### [PROBLEM STATEMENT]
Find the line with "M22F and E18D facing target P61, P64 and L67." in the records below. Output exactly from there until after the line with "Researcher: What does", without pictures.

### [DATASET EXTRACT]
**********

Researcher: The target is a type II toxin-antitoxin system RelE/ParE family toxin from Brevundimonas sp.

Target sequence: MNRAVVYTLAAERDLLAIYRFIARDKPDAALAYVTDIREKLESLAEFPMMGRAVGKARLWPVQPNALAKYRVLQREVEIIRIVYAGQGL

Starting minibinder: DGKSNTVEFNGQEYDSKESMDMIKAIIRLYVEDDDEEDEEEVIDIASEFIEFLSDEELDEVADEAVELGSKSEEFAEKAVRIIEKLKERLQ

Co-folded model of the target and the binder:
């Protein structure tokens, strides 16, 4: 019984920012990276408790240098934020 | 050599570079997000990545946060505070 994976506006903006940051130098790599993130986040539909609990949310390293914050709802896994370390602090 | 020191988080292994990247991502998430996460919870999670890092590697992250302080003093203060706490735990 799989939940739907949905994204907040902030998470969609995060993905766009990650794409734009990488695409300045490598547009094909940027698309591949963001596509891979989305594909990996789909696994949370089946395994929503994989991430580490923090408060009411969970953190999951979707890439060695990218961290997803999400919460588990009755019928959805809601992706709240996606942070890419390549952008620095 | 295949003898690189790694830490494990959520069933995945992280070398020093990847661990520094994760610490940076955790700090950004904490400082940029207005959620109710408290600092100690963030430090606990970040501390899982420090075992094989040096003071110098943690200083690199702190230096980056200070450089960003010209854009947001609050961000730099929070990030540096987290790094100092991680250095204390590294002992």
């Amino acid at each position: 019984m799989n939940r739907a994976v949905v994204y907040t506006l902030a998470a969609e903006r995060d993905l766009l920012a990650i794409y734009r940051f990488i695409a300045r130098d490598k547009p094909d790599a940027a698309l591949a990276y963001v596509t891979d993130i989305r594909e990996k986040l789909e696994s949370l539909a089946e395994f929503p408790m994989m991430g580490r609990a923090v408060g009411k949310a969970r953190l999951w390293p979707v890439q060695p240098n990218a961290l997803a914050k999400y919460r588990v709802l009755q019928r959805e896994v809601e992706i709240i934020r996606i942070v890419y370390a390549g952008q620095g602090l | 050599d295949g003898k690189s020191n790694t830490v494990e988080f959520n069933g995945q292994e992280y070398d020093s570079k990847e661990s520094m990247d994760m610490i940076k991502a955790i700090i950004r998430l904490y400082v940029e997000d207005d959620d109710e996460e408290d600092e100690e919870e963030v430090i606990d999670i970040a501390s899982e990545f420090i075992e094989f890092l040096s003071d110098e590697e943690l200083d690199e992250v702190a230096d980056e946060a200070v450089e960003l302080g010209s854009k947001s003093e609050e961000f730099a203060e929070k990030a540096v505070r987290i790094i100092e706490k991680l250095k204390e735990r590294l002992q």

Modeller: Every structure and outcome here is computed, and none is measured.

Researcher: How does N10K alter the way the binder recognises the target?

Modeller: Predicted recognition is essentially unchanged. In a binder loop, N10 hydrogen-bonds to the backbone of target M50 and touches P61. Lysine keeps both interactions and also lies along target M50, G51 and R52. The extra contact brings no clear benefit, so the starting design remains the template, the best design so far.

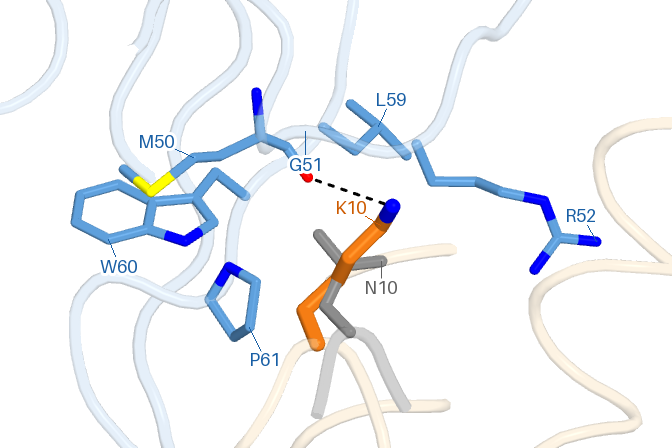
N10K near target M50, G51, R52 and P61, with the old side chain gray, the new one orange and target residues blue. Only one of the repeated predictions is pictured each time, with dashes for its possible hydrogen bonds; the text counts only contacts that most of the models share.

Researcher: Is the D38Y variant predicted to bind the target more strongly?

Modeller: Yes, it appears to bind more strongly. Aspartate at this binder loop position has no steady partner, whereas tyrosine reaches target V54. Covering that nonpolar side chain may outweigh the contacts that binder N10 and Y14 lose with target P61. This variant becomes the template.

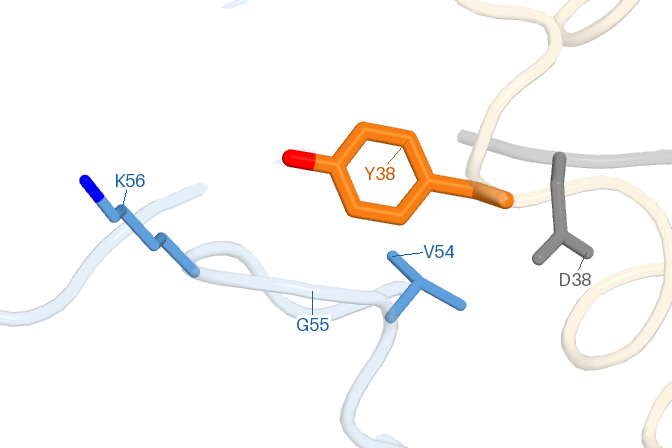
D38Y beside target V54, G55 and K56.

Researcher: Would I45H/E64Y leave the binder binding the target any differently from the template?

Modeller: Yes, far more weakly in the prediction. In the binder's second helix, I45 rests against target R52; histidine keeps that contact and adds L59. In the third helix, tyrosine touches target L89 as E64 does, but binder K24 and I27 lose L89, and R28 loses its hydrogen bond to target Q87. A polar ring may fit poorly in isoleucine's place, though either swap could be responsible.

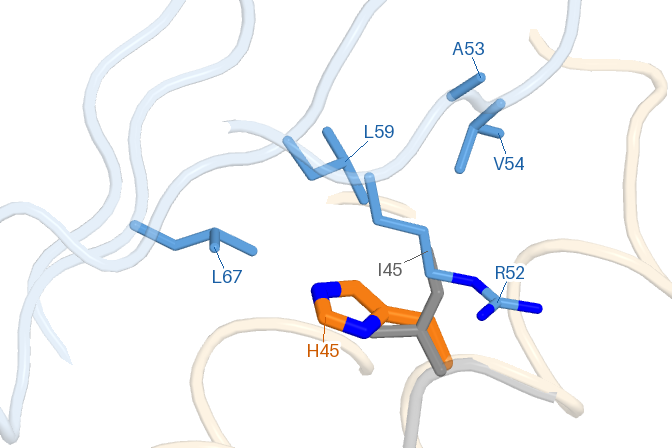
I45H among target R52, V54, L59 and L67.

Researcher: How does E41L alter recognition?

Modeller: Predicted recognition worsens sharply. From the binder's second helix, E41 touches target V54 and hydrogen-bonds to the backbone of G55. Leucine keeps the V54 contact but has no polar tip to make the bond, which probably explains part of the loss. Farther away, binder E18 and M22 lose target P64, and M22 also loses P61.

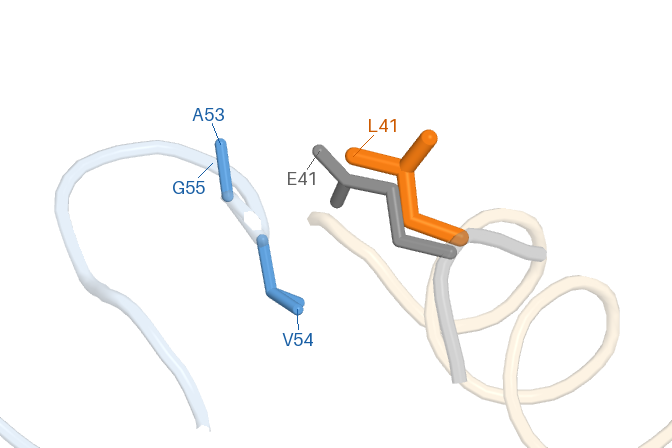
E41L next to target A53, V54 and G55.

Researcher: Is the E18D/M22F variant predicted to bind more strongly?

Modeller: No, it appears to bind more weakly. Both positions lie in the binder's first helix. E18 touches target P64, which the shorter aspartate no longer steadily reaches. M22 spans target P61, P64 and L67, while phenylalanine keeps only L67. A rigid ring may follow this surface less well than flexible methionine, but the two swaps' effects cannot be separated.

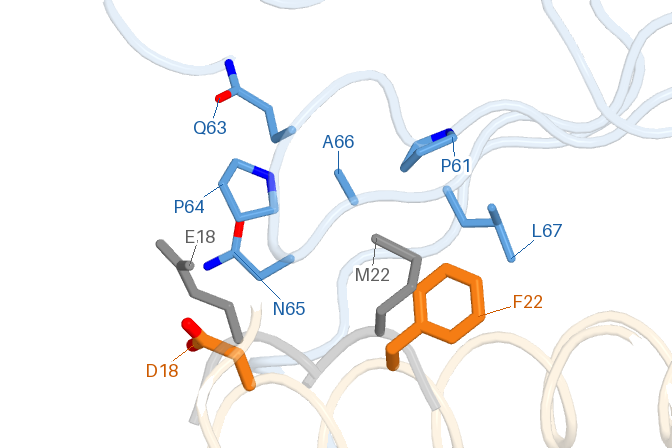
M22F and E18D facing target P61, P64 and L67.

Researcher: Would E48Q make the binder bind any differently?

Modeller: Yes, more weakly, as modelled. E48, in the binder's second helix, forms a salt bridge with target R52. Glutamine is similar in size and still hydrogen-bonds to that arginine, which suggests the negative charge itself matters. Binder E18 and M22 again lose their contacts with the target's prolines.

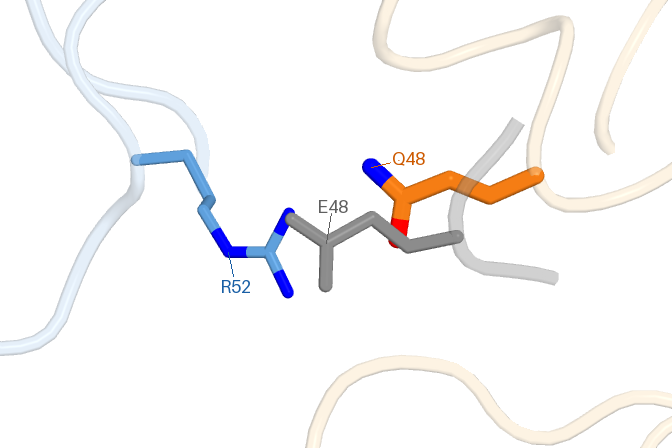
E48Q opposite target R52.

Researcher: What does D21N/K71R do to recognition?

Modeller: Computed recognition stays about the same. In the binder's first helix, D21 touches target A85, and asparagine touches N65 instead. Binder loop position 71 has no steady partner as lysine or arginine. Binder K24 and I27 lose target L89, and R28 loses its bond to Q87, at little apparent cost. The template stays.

**********

### [SOLUTION TO THE PROBLEM]
M22F and E18D facing target P61, P64 and L67.

Researcher: Would E48Q make the binder bind any differently?

Modeller: Yes, more weakly, as modelled. E48, in the binder's second helix, forms a salt bridge with target R52. Glutamine is similar in size and still hydrogen-bonds to that arginine, which suggests the negative charge itself matters. Binder E18 and M22 again lose their contacts with the target's prolines.

E48Q opposite target R52.

Researcher: What does D21N/K71R do to recognition?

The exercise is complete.